(Required work):
Each line from the one containing "Consultant: The complexes" to the end of the data must be copied exactly, the first and last included; no other lines and no pictures belong in the copy.

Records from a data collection
----------

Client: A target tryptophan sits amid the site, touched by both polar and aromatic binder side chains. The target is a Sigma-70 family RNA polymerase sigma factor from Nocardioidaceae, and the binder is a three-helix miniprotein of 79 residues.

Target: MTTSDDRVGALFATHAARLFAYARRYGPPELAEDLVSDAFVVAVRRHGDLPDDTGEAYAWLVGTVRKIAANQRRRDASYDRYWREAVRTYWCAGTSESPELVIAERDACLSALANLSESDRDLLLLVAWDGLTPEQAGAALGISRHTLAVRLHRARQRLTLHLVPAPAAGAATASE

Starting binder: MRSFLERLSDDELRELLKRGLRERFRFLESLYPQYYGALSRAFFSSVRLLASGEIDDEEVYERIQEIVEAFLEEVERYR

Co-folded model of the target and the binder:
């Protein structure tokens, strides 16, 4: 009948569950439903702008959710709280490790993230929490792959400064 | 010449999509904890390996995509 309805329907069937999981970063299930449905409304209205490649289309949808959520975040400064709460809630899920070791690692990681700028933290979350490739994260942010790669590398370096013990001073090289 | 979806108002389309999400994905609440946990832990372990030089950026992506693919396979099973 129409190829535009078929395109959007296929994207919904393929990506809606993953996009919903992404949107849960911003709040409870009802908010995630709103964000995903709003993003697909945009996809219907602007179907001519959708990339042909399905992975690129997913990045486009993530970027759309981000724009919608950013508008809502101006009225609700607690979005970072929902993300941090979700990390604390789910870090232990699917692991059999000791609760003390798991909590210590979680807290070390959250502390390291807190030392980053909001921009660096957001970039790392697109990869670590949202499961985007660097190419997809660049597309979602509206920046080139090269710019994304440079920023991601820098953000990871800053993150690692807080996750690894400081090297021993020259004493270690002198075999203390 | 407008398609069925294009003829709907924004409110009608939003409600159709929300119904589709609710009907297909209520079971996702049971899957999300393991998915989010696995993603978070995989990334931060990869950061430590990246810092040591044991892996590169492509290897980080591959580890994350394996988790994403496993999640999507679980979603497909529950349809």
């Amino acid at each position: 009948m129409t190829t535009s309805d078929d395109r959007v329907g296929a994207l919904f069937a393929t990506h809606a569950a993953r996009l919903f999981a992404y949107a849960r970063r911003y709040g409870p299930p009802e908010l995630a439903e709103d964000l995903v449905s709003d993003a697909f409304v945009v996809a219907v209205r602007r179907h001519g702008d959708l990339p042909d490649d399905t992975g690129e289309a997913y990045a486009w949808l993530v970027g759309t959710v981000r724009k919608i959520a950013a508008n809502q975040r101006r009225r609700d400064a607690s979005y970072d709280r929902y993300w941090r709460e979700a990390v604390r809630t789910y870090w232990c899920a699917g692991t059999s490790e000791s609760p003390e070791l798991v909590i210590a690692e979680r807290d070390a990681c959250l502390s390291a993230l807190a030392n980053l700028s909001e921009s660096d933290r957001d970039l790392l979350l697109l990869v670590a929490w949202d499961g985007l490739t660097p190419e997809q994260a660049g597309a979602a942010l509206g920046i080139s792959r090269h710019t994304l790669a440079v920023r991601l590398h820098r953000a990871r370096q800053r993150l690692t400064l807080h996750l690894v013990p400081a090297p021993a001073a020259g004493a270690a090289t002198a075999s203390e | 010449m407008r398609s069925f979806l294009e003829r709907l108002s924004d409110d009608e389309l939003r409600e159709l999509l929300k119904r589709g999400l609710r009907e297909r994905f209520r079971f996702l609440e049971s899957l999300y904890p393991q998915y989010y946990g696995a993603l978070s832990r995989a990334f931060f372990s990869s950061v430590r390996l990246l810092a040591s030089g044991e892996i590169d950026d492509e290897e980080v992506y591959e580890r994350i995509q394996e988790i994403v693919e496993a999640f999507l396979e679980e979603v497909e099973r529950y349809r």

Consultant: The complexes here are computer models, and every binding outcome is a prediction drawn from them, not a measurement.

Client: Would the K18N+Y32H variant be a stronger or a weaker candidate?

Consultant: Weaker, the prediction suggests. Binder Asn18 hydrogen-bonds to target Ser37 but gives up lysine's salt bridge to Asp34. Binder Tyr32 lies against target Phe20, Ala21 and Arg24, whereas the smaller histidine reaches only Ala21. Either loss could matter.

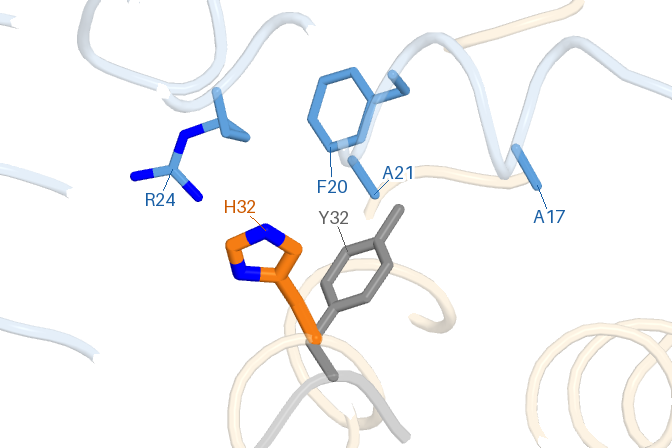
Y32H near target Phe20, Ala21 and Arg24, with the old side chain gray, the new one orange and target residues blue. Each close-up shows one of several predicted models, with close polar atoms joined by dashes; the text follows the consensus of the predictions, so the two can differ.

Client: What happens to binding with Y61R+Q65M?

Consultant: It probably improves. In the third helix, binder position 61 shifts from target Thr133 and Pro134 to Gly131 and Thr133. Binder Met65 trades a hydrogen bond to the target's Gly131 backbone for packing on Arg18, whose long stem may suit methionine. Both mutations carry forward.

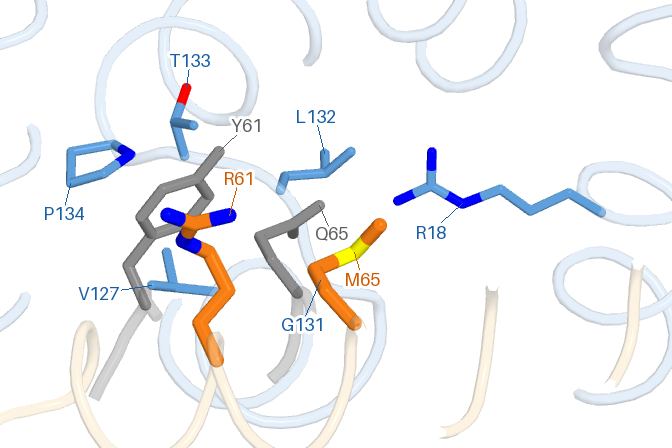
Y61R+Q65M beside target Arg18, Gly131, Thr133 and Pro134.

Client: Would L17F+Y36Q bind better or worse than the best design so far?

----------

(Solution to the exercise):
Consultant: The complexes here are computer models, and every binding outcome is a prediction drawn from them, not a measurement.

Client: Would the K18N+Y32H variant be a stronger or a weaker candidate?

Consultant: Weaker, the prediction suggests. Binder Asn18 hydrogen-bonds to target Ser37 but gives up lysine's salt bridge to Asp34. Binder Tyr32 lies against target Phe20, Ala21 and Arg24, whereas the smaller histidine reaches only Ala21. Either loss could matter.

Y32H near target Phe20, Ala21 and Arg24, with the old side chain gray, the new one orange and target residues blue. Each close-up shows one of several predicted models, with close polar atoms joined by dashes; the text follows the consensus of the predictions, so the two can differ.

Client: What happens to binding with Y61R+Q65M?

Consultant: It probably improves. In the third helix, binder position 61 shifts from target Thr133 and Pro134 to Gly131 and Thr133. Binder Met65 trades a hydrogen bond to the target's Gly131 backbone for packing on Arg18, whose long stem may suit methionine. Both mutations carry forward.

Y61R+Q65M beside target Arg18, Gly131, Thr133 and Pro134.

Client: Would L17F+Y36Q bind better or worse than the best design so far?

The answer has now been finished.